木星橋和桑亭之則在大後方控製其他獄鳥不會發現這邊的異常。
“今年的好苗子尤其多啊!”譚靜看著水鏡中配合默契的眾人,忍不住讚歎,心中很是高興。
有人高興,自然也有人不高興:“都是些旁門左道,能看出來些什麼?”
南齡澤輕飄飄看一眼旭衍德:“木星橋的陣法雖然沒有章法,甚至算得上是野路子,但是心思巧妙,能以練氣的修為將所有分開的獄鳥困在特定的區域內行動而無所察覺,頗妙!”
(俗稱,鬼打牆)
“我看那喬素素和林夕二人能夠短短時間內利用地形和有限的材料製作出擾亂獄鳥精神的法器,也很是不錯!”瀾微又忍不住搓搓手——真好,萬合宗再添兩員大將!
霍詩不甘示弱:“這姓容的小子的幻術練得甚好!”
下麵有人輕聲嘀咕:“不就是個半人半妖?”
“那你也不就是個人?”
那人剛剛想反駁卻對上譚靜深邃的眼神。
他訕訕低下了頭,努力降低自己的存在感,他忘了,譚閣主身上還有一半靈族血脈。
妖族生而為獸或為草木,後麵可以通過修煉化為人形,將靈力化為妖力為己所用;靈族生而為天地萬物,一滴水,一朵雲,一片雪花,草木靈獸皆可,大部分無需修煉從生起便可化為人形,與妖族的區彆就是所有靈族同人族一般,運用的都是靈力。
但是對於人族而言,靈族也好,妖族也罷,都是異族。
雖然靈族和妖族更不親近,但是對於人族對這種涉及種族意見的敏感度是一樣的。
眼見旭衍德臉色鐵青,謝啟惟笑笑,給了他一個台階:“旭家主,孩子就是這樣的,年輕,有活力,我們這些老家夥跟不上很正常嘍。”
說完也不管他什麼反應,接著去看舟舟他們的戰況。
水鏡中,因為分工明確,配合默契,這場戰鬥結束得尤為之快。
現在隻剩下最後一個問題,沒有發現水瓏桃。
剛剛他們殺獄鳥的時候便把四周都掃蕩了一遍,確實比外麵靈草什麼的數量要更豐富一些。
但是也僅僅是一些。
“奇怪,按理來說這麼多獄鳥,就算沒有水瓏桃,也該有其他寶物才對。”南瑾瑜用劍劃拉著地上堆著的魔丹。
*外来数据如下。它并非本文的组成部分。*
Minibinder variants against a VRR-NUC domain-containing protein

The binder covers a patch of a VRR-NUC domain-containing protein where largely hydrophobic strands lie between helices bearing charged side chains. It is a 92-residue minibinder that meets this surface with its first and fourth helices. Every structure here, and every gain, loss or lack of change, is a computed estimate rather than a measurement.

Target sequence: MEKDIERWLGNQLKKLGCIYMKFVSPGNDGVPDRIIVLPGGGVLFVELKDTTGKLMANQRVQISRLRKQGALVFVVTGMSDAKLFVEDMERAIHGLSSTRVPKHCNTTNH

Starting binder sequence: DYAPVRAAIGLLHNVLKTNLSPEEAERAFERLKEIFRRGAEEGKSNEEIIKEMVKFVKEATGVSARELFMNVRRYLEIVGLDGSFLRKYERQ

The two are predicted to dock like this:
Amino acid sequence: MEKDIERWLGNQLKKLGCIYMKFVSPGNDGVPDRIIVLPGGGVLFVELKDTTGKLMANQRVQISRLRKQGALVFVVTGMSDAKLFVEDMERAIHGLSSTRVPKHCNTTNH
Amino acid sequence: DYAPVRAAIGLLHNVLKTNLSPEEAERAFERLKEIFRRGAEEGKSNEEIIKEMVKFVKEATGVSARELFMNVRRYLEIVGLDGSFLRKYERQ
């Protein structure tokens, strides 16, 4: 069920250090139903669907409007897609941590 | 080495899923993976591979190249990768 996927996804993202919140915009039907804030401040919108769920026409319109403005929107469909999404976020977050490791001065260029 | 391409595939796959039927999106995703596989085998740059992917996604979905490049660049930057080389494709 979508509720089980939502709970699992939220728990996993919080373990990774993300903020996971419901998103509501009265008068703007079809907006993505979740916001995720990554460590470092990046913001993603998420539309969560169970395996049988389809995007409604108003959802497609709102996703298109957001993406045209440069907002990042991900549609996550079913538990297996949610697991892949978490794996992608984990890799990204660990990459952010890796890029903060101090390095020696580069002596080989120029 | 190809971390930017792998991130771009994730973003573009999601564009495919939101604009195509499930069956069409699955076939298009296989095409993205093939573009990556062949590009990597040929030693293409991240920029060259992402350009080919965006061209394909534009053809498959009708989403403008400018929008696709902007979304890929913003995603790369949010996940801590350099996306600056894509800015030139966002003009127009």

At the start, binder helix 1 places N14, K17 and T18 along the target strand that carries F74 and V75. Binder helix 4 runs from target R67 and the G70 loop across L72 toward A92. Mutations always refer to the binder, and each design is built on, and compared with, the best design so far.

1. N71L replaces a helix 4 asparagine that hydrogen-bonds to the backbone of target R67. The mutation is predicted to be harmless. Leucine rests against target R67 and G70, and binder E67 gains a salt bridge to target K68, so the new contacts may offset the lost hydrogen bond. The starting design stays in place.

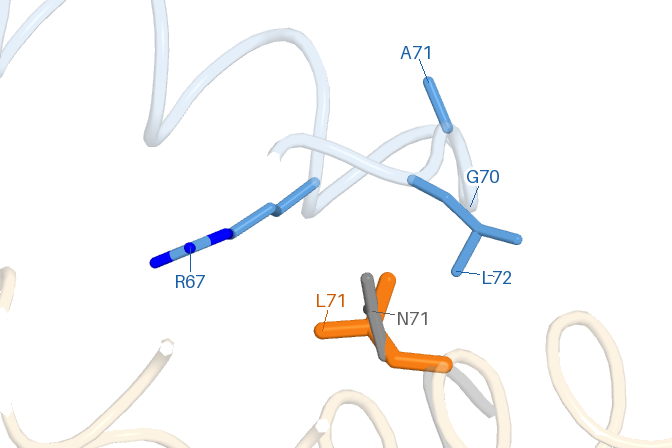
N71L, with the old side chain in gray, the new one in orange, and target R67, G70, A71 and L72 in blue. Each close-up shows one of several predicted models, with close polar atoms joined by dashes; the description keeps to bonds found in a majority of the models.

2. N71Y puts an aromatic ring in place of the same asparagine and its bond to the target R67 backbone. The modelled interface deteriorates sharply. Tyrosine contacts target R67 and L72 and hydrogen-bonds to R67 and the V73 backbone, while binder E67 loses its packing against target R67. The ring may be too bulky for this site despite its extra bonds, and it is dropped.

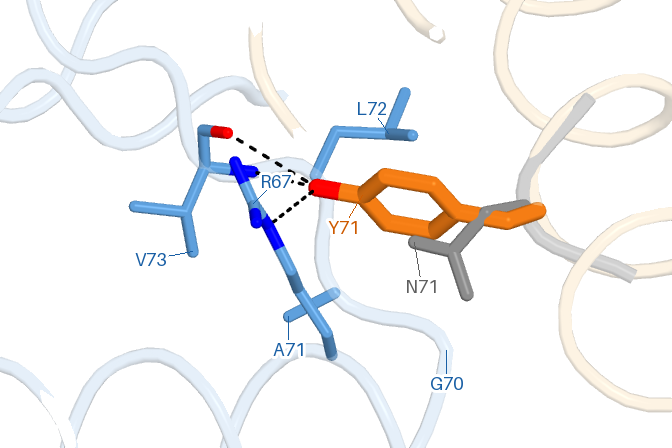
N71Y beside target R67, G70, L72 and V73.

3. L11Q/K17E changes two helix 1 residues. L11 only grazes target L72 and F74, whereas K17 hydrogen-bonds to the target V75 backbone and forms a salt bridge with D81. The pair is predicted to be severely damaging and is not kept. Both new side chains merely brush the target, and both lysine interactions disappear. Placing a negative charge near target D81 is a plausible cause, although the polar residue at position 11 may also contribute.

雖然說這些魔丹數量可觀,但是找不到這麼多獄鳥聚集於此的根源,心裡就是不舒坦。
特彆是如果他們前腳放棄找,後腳讓人撿了漏,今天就真白乾了。
舟舟飛身從高樹之上輕盈落地,抬頭看向那大片大片如綠色雲彩一般的樹冠,隨後又將目光投向腳下踩著的鬆軟的黑色的土地。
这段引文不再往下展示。